Le système immunitaire joue un rôle non seulement dans la défense vis-à-vis des pathogènes mais aussi dans l'élimination des cellules tumorales. Alice Carrier et ses collègues du Centre de recherche en cancérologie de Marseille révèlent une nouvelle fonction de la Sérine Protéase Spécifique du Thymus TSSP en démontrant qu'elle diminue l'incidence de cancers par le biais de son effet sur la maturation des globules blancs appelés cellules T CD4. Ces travaux publiés dans la revue Cell Reports mettent en lumière l'implication d'une enzyme régulatrice du système immunitaire dans la prévention du cancer et ouvrent de nouvelles perspectives de traitement par immunothérapie.
Figure: Illustration de l'importance de TSSP dans la suppression de tumeur via son impact sur une immunité anti-tumorale pleinement efficiente. La protéase TSSP est fortement exprimée dans des cellules stromales du thymus (cellules épithéliales du cortex thymique) impliquées dans l'éducation des lymphocytes T. Son activité est requise pour la maturation de sous-types de lymphocytes T CD4+. TSSP participe donc à l'établissement d'un répertoire élargi de cellules T (symbolisé par les petits cercles de différentes couleurs; haut de la figure). Les lymphocytes T jouent un rôle essentiel dans l'immunité anti-tumorale. En l'absence de TSSP (bas de la figure), le répertoire des lymphocytes T n'est pas aussi varié qu'en sa présence (symbolisé par une diminution de la diversité des couleurs des petits cercles). Ce défaut entraine une diminution de l'efficience de l'immunité anti-tumorale.
Alice Carrier et ses collègues du laboratoire de Juan Iovanna au Centre de Recherche en Cancérologie de Marseille (CRCM) avaient précédemment démontré que la Sérine Protéase Spécifique du Thymus TSSP joue un rôle dans la sélection dans le thymus de globules blancs appelés cellules T CD4, un processus qui permet l'élimination des cellules potentiellement auto-réactives et nuisibles, et la survie de cellules portant un récepteur adapté à la reconnaissance d'antigènes étrangers issus d'agents infectieux.
Les chercheurs révèlent dans cette nouvelle étude une fonction inédite de TSSP en démontrant, grâce à l'inactivation du gène TSSP chez la souris, qu'elle diminue l'incidence de cancers par le biais de son effet sur la maturation des cellules T CD4 dans le thymus. En effet, en l'absence de TSSP, l'incidence d'hépatocarcinomes et de lymphomes est accrue. L'incidence des cancers colorectaux en réponse à une inflammation intestinale est également augmentée.

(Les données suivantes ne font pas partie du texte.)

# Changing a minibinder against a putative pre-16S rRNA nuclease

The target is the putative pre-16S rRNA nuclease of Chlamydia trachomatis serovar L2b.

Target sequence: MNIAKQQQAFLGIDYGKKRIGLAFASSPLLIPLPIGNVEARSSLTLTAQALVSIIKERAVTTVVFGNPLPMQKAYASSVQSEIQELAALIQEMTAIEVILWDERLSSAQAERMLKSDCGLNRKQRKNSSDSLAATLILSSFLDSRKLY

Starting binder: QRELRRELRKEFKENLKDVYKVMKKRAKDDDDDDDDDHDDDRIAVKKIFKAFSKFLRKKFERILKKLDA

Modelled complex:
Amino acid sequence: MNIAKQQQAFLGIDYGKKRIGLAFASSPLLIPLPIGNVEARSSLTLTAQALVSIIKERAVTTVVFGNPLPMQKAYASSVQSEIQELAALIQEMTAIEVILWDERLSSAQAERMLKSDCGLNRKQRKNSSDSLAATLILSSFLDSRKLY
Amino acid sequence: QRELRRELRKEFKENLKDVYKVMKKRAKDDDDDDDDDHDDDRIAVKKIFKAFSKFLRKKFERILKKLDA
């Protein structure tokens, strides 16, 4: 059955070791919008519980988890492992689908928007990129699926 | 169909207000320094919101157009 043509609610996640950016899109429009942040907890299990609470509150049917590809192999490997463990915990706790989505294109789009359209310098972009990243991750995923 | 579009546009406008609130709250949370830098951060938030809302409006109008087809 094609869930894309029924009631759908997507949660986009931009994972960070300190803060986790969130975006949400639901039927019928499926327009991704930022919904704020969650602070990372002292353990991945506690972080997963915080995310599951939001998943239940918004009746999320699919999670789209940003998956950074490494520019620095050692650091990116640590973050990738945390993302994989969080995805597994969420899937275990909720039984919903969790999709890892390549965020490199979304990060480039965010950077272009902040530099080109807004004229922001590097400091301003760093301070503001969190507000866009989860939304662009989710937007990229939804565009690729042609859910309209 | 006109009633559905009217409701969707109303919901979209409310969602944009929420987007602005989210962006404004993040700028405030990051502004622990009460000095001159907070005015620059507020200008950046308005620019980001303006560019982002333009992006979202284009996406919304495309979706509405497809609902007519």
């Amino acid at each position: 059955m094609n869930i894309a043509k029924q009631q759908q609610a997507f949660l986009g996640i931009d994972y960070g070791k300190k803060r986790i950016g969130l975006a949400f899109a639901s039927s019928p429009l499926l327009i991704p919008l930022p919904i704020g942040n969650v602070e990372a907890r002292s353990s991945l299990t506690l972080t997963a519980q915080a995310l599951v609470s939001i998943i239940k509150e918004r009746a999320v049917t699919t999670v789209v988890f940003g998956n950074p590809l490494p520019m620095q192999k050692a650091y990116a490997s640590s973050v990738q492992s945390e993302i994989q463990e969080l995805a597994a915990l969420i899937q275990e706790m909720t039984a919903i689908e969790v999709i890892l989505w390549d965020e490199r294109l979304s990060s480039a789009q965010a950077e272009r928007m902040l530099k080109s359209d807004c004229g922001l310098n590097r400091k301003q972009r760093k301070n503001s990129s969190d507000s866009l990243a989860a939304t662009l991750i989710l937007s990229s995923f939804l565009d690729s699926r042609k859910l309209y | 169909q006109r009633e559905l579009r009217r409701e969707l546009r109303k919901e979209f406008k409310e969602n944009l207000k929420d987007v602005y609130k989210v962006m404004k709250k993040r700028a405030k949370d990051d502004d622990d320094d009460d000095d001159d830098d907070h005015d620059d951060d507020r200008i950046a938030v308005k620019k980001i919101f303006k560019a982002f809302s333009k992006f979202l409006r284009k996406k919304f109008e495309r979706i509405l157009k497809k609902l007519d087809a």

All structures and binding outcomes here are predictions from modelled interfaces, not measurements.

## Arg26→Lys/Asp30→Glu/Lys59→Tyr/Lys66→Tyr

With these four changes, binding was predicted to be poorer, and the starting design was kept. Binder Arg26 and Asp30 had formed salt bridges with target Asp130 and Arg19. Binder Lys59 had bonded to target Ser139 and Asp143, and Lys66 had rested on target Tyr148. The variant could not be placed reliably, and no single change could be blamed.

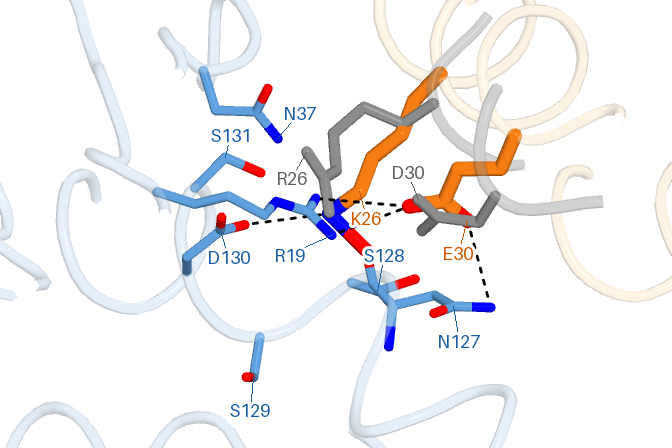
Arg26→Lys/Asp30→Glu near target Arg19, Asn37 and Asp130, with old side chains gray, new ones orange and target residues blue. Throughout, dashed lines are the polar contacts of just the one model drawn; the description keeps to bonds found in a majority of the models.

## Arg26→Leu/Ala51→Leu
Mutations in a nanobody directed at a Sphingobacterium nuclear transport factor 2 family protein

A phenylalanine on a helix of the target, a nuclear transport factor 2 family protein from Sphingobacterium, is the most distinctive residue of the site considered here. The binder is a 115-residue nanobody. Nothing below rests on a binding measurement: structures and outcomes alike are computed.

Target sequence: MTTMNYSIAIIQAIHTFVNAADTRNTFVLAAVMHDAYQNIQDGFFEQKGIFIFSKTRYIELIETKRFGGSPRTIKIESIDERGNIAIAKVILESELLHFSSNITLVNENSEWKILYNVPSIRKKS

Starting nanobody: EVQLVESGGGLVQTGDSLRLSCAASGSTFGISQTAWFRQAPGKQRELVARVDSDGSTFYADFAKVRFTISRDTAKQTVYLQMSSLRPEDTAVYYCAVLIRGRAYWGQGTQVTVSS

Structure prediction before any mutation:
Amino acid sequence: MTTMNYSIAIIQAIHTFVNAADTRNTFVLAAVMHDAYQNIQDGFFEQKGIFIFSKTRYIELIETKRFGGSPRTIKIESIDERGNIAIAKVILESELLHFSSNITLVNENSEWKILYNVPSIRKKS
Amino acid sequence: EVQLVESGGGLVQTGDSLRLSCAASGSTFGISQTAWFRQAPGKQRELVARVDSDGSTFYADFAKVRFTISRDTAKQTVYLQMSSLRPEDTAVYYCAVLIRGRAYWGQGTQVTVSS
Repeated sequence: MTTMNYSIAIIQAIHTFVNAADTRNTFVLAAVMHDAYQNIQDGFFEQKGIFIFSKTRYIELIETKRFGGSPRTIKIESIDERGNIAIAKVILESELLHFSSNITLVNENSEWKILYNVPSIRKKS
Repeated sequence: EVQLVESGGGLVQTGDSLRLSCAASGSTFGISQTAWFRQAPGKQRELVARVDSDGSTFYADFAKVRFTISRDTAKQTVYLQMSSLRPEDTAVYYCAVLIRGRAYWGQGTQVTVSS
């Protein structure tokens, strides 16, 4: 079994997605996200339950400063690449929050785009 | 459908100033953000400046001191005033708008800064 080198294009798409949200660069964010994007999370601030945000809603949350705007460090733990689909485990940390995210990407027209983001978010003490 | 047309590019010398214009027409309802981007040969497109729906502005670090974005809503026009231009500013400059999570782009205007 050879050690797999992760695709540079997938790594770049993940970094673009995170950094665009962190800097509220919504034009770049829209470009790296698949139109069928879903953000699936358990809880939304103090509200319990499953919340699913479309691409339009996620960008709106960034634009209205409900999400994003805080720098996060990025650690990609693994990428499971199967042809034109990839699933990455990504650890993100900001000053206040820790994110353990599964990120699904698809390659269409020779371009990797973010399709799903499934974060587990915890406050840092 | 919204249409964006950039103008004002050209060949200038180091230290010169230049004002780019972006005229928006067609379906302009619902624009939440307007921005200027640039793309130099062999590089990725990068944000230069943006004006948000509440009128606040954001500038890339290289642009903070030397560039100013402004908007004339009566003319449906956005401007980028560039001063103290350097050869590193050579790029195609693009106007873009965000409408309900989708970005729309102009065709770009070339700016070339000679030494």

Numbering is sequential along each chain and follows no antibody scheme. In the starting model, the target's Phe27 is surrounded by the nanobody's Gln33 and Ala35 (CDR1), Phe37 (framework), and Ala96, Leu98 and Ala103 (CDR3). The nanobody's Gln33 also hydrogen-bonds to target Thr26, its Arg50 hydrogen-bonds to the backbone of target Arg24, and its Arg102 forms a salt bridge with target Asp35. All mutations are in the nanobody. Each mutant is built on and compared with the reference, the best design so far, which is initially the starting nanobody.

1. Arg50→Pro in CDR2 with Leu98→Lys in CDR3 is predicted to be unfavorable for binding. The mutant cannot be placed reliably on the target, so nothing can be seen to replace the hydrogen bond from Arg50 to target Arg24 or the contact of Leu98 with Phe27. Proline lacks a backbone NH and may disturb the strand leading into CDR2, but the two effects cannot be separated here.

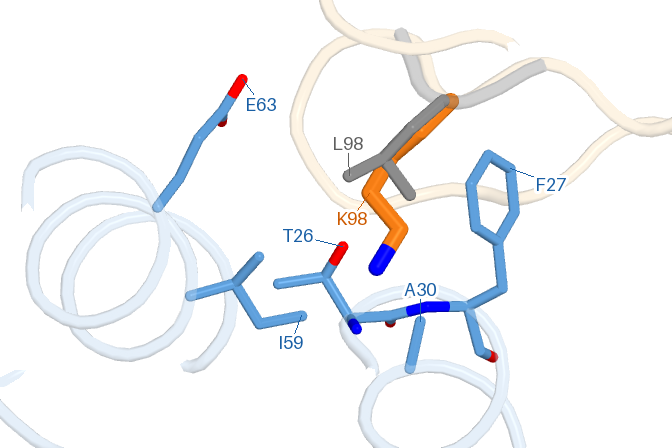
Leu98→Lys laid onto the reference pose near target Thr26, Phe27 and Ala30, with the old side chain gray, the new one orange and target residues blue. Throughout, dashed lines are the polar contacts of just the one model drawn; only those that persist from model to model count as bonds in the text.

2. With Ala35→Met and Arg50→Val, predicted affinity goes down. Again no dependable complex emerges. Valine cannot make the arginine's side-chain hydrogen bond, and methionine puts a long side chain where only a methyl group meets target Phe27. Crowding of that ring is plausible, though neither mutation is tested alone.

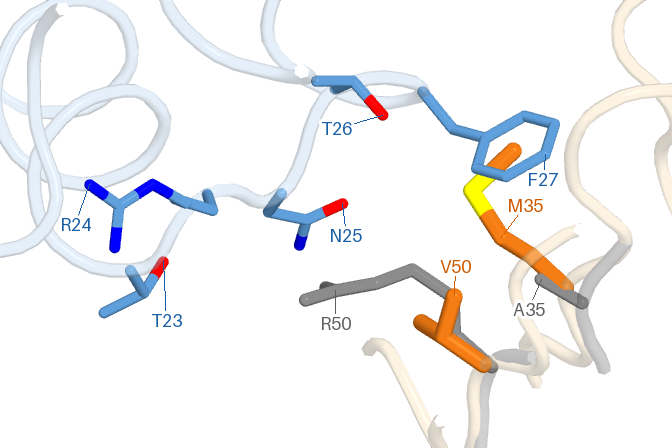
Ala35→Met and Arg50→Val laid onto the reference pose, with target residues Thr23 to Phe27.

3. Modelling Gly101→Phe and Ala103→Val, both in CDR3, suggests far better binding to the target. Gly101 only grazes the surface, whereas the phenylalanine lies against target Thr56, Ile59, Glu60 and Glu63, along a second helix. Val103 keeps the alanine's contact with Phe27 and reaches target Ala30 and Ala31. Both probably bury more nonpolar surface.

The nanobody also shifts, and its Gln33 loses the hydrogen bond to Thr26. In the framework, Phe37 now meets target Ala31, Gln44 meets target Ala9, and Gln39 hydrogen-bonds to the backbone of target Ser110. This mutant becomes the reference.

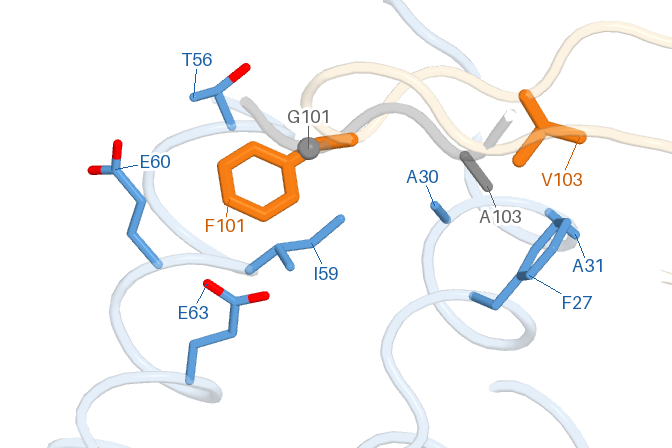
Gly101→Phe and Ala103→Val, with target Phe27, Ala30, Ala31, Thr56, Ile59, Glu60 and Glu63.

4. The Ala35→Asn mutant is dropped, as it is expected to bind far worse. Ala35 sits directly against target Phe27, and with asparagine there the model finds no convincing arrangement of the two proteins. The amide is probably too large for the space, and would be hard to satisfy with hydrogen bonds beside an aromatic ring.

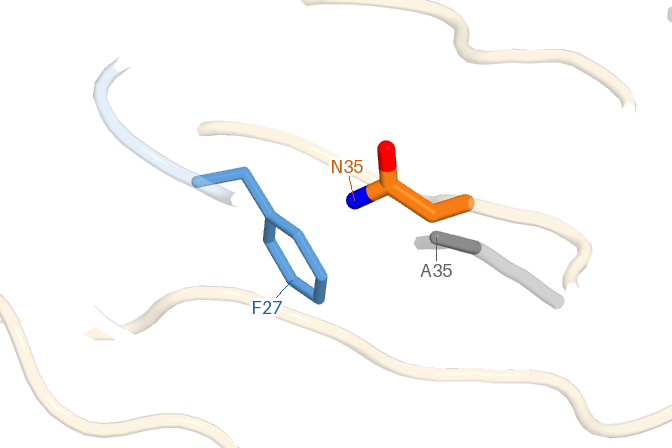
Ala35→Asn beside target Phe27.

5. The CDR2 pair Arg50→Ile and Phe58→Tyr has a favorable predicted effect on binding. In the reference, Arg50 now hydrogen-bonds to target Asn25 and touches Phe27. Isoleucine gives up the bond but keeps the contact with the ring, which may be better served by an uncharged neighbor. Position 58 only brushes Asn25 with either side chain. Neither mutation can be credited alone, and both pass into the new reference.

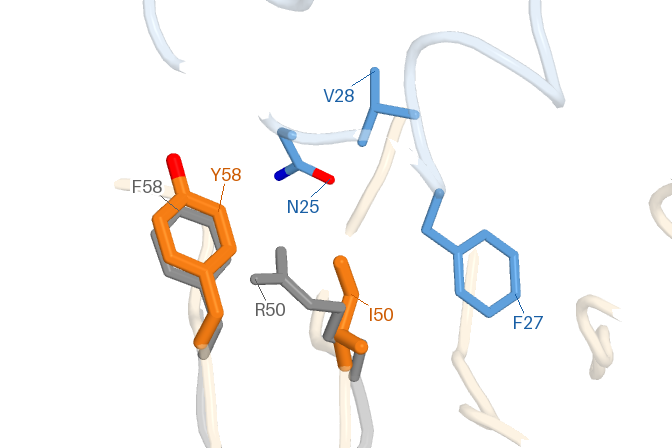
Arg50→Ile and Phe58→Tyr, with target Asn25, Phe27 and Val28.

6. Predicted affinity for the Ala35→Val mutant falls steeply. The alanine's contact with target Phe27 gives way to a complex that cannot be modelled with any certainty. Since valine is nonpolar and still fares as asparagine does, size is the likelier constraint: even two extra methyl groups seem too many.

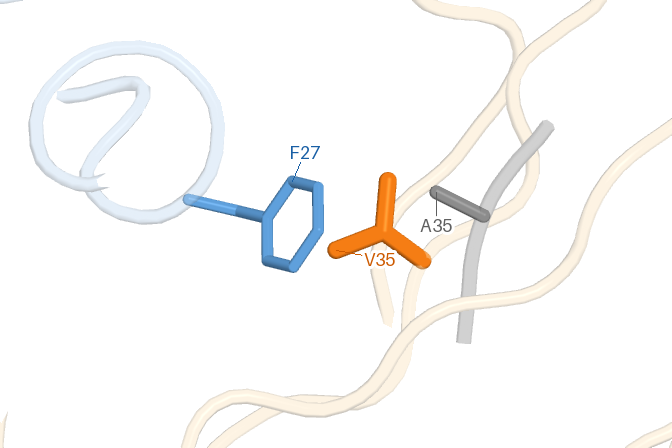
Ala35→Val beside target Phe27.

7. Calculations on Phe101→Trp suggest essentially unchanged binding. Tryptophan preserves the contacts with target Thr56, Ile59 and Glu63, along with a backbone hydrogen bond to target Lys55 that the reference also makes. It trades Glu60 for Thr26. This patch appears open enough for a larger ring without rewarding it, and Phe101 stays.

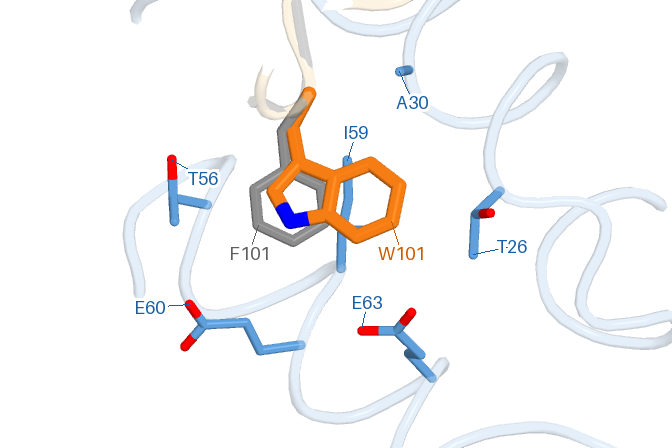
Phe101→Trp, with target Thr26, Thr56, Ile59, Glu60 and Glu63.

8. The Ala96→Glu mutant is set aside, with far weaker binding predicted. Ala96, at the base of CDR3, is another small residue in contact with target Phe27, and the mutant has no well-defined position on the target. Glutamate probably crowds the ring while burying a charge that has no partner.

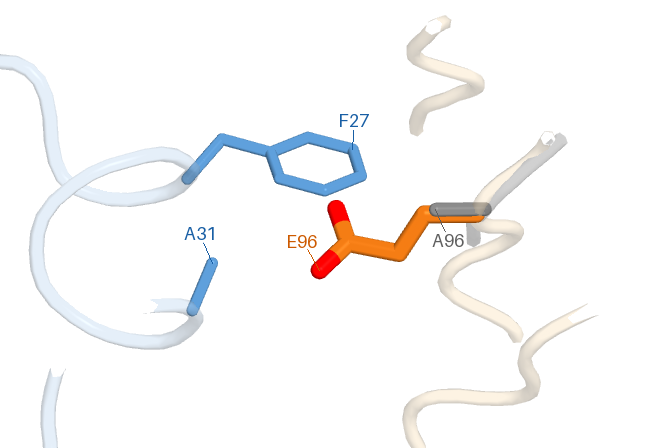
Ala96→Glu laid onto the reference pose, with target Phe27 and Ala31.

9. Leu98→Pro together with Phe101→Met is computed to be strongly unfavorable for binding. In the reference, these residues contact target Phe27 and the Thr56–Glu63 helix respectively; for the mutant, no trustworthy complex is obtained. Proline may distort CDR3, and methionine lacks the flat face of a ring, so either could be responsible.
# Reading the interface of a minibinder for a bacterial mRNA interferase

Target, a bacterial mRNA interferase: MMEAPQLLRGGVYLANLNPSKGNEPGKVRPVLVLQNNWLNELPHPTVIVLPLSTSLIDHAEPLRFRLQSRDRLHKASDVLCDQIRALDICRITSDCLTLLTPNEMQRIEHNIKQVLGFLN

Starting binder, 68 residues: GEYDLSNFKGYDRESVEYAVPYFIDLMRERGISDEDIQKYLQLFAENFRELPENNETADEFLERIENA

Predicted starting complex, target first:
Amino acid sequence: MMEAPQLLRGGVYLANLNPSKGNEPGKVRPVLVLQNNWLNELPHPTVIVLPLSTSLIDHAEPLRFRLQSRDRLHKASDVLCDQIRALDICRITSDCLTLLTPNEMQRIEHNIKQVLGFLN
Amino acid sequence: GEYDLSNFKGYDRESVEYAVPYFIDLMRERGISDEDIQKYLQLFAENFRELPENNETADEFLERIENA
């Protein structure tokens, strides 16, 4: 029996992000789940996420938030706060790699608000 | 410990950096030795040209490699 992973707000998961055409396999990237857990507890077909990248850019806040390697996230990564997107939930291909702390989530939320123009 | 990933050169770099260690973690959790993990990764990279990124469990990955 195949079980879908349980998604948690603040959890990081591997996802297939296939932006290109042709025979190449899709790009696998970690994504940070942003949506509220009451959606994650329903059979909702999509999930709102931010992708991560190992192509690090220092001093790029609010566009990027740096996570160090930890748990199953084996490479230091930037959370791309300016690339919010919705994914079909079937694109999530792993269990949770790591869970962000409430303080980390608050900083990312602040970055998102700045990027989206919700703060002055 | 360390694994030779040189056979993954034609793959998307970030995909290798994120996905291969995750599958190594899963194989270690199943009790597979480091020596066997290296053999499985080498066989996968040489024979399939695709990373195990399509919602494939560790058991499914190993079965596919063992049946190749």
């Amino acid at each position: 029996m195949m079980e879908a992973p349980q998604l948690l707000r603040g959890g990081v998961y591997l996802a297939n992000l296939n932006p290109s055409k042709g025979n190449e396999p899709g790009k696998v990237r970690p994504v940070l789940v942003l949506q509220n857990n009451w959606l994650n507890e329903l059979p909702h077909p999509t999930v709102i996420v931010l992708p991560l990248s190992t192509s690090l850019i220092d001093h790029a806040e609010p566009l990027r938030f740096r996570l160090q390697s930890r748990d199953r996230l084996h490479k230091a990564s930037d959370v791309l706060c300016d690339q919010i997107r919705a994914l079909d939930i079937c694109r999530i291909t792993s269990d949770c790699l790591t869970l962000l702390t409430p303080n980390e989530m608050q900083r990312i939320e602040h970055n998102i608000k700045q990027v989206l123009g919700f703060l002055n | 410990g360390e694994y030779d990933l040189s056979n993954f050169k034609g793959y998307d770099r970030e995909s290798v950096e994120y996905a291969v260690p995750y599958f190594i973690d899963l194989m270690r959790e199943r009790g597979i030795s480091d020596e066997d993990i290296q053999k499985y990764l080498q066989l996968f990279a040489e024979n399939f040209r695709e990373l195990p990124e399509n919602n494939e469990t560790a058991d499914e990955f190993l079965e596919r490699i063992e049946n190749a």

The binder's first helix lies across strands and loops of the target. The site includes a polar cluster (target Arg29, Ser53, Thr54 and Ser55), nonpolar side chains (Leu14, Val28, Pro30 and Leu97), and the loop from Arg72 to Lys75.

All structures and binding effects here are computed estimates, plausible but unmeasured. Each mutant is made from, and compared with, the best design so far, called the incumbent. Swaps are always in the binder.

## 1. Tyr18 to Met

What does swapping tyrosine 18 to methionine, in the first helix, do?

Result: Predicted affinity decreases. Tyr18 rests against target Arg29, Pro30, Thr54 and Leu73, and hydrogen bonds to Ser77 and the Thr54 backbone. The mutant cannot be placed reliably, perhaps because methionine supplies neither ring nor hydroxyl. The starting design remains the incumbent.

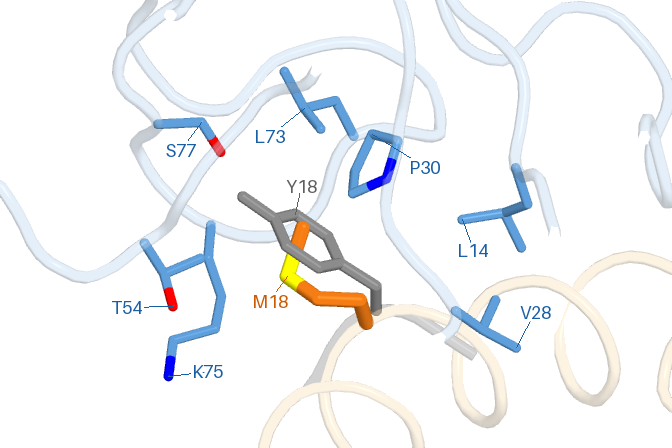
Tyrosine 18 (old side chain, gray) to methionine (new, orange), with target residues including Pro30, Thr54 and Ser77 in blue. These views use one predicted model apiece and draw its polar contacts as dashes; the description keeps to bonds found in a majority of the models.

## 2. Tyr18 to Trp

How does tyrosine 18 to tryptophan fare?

L'absence de TSSP favorise donc à la fois le développement de cancers spontanés et la formation de tumeurs induite par une inflammation chronique.
Les chercheurs révèlent également le mode d'action de TSSP: les cellules T CD4, dont TSSP régule la maturation, sont requises pour la prévention du cancer et TSSP affecte le type de molécules régulatrices de l'inflammation via les cellules T CD4, en particulier en diminuant la production de la cytokine IL-17 dont le rôle sur la formation de tumeurs du côlon est connu.
Ces travaux soulignent le rôle du système immunitaire dans le contrôle de la formation de tumeurs colorectales, ce qui doit être pris en compte dans les protocoles thérapeutiques. Les défauts de l'activité de l'enzyme TSSP chez les patients atteints de cancer restent à explorer. Cette connaissance pourra être utilisée pour optimiser les stratégies d'immunothérapie anticancéreuse, en particulier dans le cadre de traitements visant à stimuler l'immunité propre des patients. Cette étude fournit un modèle préclinique de choix dans ce contexte.